-- Problem to solve --
Copy word for word the lines from the start of the records through the line that contains "The predicted pose", both included.

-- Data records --
----
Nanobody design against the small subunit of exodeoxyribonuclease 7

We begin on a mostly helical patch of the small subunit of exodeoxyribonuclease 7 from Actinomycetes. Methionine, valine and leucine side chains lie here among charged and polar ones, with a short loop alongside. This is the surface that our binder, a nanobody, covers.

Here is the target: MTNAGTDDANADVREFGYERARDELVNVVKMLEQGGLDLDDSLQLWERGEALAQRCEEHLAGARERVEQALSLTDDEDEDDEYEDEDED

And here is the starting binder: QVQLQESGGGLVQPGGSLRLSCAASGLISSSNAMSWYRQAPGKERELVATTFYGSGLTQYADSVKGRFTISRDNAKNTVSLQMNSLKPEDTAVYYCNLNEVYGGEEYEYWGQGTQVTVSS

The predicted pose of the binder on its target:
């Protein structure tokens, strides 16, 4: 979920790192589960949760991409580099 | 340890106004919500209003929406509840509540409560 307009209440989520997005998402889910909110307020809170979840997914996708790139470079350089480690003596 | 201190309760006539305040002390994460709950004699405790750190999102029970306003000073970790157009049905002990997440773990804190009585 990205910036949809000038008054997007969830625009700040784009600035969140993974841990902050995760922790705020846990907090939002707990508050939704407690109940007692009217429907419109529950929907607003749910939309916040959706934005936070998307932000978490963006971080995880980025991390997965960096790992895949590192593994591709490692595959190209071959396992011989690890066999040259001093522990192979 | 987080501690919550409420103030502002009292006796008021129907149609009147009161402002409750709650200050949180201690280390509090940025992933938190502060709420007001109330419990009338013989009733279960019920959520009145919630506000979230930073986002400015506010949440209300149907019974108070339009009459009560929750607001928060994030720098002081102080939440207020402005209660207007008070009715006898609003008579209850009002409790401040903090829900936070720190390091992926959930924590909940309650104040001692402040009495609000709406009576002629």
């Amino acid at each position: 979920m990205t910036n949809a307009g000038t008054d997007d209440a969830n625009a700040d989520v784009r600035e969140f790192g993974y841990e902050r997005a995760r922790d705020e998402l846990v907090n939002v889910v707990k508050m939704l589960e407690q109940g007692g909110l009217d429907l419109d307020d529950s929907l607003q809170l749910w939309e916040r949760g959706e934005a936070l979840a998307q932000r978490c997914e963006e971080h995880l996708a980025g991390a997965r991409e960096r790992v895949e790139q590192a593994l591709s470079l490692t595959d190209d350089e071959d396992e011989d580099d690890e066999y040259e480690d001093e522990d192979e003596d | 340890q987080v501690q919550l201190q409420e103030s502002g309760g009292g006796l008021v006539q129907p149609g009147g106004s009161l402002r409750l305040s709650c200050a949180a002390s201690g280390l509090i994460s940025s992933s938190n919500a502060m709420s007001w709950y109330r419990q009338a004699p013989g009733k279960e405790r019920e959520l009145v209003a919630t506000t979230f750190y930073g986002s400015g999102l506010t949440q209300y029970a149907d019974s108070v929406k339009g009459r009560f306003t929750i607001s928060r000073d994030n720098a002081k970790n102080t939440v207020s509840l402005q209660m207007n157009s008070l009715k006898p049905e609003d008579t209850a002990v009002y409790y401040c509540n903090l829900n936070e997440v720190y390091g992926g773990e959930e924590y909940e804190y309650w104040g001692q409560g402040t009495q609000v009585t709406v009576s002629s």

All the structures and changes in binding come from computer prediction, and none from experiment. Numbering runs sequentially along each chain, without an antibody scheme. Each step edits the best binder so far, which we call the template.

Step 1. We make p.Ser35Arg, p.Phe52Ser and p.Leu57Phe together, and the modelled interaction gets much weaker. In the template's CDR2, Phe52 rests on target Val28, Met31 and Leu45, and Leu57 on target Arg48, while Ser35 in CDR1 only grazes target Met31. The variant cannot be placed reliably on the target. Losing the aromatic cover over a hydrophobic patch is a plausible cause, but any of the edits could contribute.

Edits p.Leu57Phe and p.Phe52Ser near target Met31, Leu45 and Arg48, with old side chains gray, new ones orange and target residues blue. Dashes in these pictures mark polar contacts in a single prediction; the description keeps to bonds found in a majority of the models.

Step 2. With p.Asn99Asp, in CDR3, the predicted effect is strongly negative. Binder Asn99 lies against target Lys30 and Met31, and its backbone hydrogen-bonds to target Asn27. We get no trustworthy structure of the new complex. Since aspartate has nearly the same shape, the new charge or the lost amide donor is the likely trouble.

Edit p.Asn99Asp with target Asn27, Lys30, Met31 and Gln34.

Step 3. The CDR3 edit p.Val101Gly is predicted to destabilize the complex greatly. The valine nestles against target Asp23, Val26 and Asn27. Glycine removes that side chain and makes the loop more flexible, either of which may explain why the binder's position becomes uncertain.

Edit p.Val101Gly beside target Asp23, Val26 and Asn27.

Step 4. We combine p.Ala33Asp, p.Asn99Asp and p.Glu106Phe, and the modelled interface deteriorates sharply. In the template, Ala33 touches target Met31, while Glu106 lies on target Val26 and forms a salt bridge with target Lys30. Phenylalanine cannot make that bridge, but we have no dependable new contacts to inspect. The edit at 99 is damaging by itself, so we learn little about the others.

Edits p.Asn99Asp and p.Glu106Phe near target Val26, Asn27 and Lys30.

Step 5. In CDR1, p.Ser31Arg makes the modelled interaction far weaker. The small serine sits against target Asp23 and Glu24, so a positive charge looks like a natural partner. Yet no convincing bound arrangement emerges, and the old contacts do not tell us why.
----
-- Output for this task --
Nanobody design against the small subunit of exodeoxyribonuclease 7

We begin on a mostly helical patch of the small subunit of exodeoxyribonuclease 7 from Actinomycetes. Methionine, valine and leucine side chains lie here among charged and polar ones, with a short loop alongside. This is the surface that our binder, a nanobody, covers.

Here is the target: MTNAGTDDANADVREFGYERARDELVNVVKMLEQGGLDLDDSLQLWERGEALAQRCEEHLAGARERVEQALSLTDDEDEDDEYEDEDED

And here is the starting binder: QVQLQESGGGLVQPGGSLRLSCAASGLISSSNAMSWYRQAPGKERELVATTFYGSGLTQYADSVKGRFTISRDNAKNTVSLQMNSLKPEDTAVYYCNLNEVYGGEEYEYWGQGTQVTVSS

The predicted pose of the binder on its target:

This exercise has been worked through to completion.